The fourth ceasefire (April-May 2005)

A one-month long ceasefire was announced by the “new PKK’ (renamed thus as of April 2005) commencing on 19 August 2005 to “suspend attacks on Turkish security forces until 20 September”. This was then extended to 3 October 2005, the day Turkey commenced accession talks with the EU on the basis that this was “now a problem for the EU and not just for Turkey. “ [2]

The fifth ceasefire (October 1996)

Kongra Gel/PKK announced a new unilateral ceasefire commencing on 1 October 2006, practically, if not formally ended, by Turkish cross border attacks on PKK bases in Iraq and clashes in south east Turkey in late 2007.

Note: Confusion arises concerning the observance of these unilateral ceasefires in practice owing to their being announced in the varying names of the PKK/KADEK/Kongra Gel/New PKK’s HPG (People’s Defence Forces) going on to launch attacks using the justification of “self defence”.

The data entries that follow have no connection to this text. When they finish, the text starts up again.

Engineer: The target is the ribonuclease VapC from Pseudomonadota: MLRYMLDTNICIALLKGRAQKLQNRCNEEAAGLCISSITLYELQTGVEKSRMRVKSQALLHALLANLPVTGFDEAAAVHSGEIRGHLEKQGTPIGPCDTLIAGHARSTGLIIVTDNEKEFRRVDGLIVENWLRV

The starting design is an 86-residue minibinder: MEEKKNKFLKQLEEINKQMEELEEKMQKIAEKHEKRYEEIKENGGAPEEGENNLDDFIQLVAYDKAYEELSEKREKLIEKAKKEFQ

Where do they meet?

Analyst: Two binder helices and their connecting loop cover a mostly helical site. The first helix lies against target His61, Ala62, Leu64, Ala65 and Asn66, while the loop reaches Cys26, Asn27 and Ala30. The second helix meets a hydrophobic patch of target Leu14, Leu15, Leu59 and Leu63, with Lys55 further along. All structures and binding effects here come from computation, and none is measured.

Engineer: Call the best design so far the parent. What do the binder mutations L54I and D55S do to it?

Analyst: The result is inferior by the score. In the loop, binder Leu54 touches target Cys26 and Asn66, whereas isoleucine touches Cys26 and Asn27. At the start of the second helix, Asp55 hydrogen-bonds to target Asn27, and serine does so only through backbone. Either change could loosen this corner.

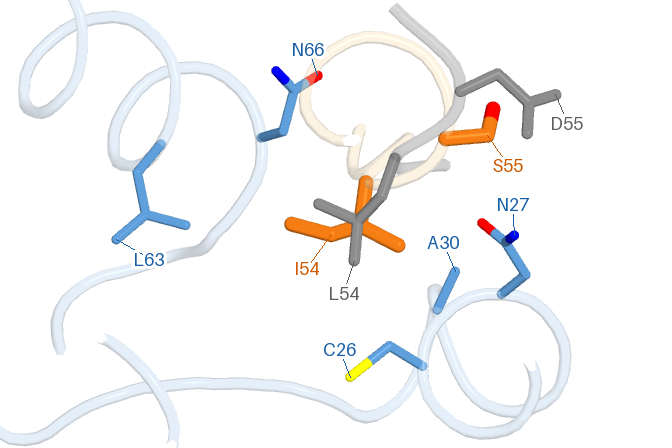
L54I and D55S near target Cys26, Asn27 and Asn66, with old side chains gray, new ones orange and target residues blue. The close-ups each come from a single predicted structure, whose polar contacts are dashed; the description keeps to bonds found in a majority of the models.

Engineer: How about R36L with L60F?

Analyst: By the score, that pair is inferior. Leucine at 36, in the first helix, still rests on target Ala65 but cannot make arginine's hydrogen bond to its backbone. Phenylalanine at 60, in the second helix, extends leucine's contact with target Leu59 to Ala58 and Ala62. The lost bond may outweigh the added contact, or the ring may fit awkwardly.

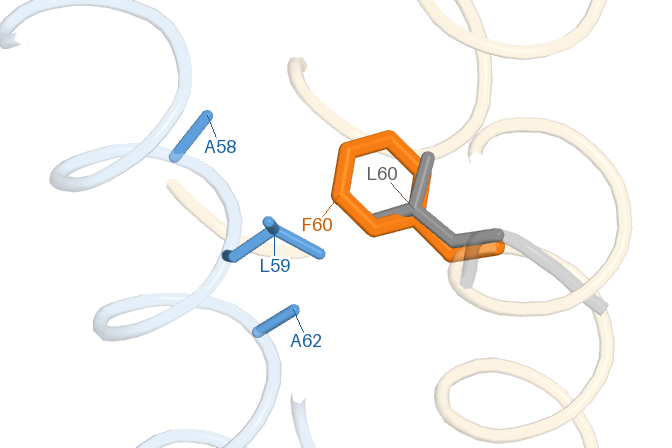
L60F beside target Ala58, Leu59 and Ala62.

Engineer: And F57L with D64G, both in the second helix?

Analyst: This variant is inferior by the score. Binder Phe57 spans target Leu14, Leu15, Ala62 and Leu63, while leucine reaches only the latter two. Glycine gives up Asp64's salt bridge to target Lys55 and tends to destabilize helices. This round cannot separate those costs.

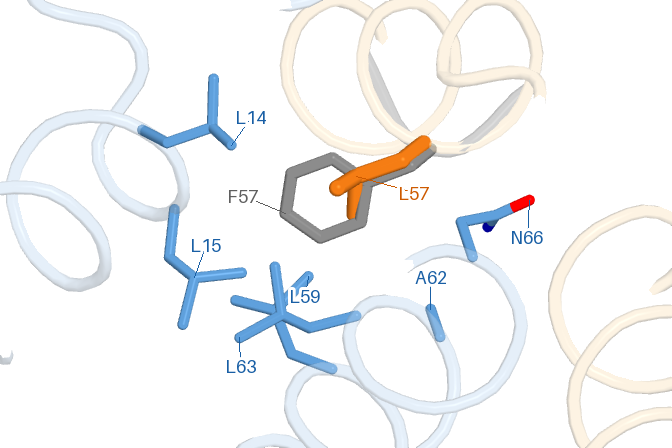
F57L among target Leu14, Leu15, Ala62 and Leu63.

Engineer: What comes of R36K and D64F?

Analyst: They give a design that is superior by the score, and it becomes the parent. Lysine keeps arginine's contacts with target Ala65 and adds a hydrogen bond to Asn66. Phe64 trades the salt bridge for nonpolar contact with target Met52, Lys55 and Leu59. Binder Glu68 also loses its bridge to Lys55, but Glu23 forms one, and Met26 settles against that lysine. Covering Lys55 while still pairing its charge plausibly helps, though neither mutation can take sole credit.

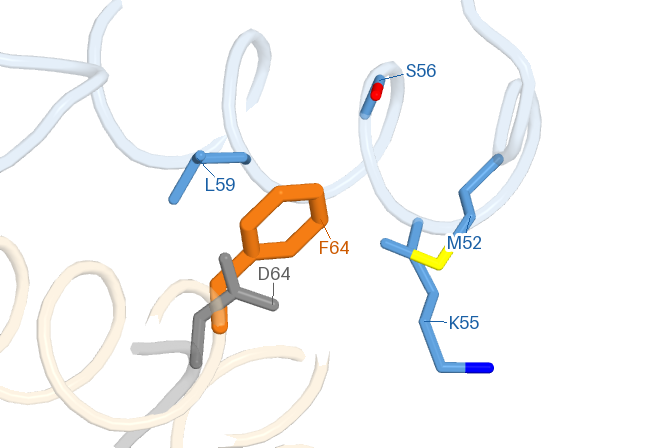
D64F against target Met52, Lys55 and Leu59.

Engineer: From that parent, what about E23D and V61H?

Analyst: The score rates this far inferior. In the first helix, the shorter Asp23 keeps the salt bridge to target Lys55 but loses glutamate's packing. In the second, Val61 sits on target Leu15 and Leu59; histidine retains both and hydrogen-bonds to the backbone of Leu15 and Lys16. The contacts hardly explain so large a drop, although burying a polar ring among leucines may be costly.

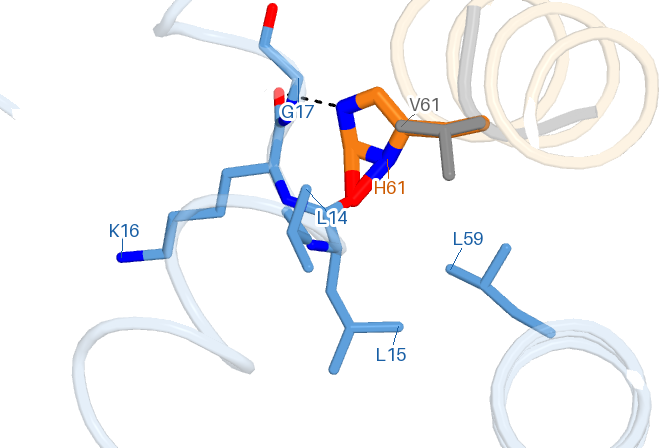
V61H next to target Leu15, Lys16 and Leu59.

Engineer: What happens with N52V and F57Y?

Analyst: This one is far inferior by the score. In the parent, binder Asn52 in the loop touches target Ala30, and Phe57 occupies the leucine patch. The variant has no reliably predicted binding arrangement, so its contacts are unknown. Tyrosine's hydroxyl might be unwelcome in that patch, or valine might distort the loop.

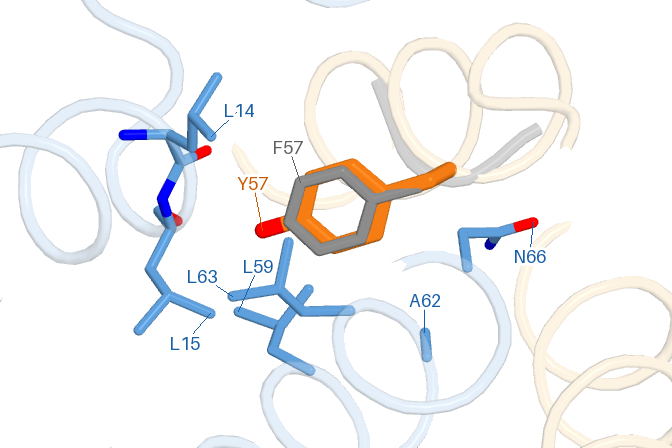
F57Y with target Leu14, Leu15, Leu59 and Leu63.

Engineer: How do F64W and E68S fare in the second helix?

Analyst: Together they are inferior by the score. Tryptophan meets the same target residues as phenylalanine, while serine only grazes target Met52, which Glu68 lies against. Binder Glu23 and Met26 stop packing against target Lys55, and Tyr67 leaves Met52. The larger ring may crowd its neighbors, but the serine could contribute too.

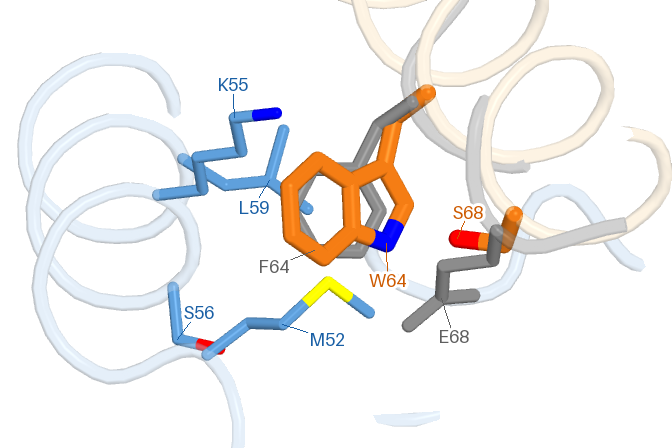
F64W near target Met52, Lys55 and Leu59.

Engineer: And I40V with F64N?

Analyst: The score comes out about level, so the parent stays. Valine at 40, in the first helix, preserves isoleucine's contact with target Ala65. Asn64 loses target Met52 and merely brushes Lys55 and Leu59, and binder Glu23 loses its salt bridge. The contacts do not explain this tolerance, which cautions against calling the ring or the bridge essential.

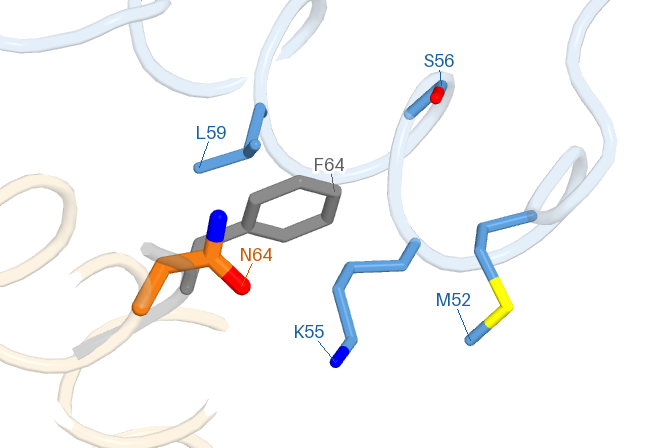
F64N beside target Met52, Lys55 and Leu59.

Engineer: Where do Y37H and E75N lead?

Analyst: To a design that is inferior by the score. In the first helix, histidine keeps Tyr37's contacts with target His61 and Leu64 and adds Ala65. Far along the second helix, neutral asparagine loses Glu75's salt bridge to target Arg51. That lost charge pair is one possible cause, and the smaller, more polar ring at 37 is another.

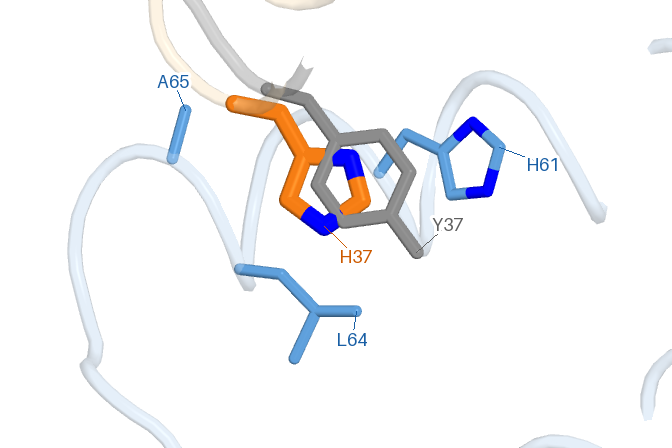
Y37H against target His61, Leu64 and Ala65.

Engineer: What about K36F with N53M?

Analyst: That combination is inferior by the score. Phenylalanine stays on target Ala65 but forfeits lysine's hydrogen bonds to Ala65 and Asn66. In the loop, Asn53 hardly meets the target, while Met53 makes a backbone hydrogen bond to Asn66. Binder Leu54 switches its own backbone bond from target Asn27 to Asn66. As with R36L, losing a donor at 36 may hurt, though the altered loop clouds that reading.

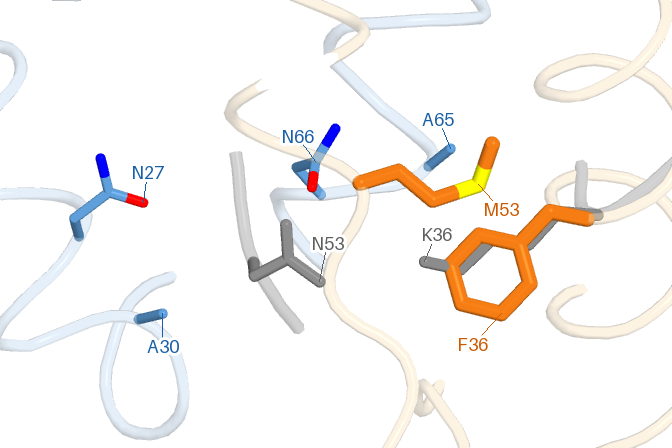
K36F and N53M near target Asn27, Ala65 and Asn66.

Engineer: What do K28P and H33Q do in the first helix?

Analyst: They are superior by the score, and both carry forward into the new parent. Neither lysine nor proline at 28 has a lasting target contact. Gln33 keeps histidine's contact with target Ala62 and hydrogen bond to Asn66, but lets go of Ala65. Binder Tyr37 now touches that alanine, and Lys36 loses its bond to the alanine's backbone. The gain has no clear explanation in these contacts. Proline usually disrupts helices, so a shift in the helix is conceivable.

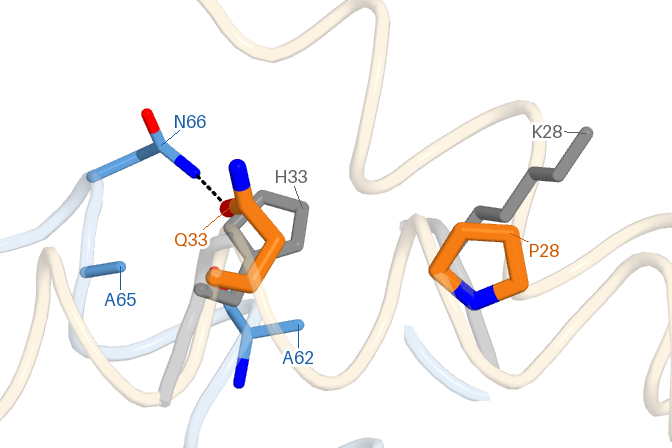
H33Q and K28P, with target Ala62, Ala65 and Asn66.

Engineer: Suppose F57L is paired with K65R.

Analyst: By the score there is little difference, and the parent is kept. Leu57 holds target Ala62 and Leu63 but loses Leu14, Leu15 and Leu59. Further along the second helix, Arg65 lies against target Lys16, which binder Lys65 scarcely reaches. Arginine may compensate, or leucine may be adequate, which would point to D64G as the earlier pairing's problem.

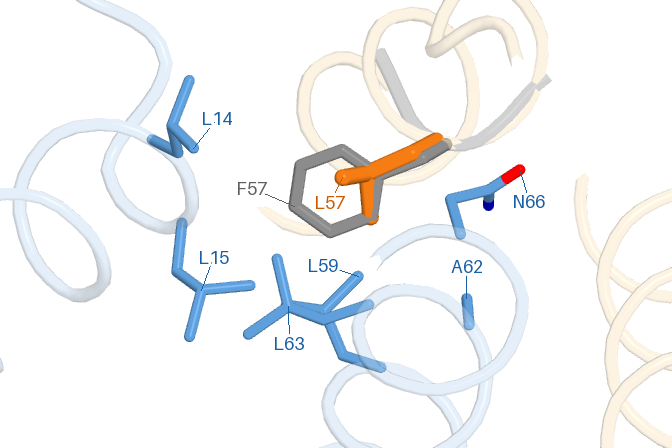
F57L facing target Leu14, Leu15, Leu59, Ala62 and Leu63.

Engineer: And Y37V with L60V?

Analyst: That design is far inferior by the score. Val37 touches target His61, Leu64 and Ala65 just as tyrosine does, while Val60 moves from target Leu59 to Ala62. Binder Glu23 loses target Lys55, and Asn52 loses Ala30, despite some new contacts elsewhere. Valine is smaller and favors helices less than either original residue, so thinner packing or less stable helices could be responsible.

The sixth ceasefire (March 2013)

Abdullah Öcalan announces a Newroz (Kurdish New Year) ceasefire from prison on Imrali Island, Turkey on 20 March 2013. He claims: “The statement I am preparing will be a historical call,” Ocalan said. He also pleaded for the support of the Turkish government: “We want to rapidly solve the arms problem without losing time or another life…” [3] The estimated 3,500 guerrillas based in Turkey were to withdraw entirely from Turkey by August. In return Turkey was expected to undertake constitutional and judicial reforms securing Kurdish cultural rights and more power in local administration. According to the Turkish media, Sabri Ok, an executive member of the Union of Kurdish Communities, said in an interview. The PKK has “already taken every agreed step,” Ok said…Ocalan had said if Ankara did not take action to fulfill its side of the settlement agreement by Oct. 15 “the cease-fire will be broken,” Ok said. The PKK said it has withdrawn its armed groups in the first step of the agreement. The second step involves constitutional amendments and legal changes. The third and final step calls for the PKK to disarm.” [4]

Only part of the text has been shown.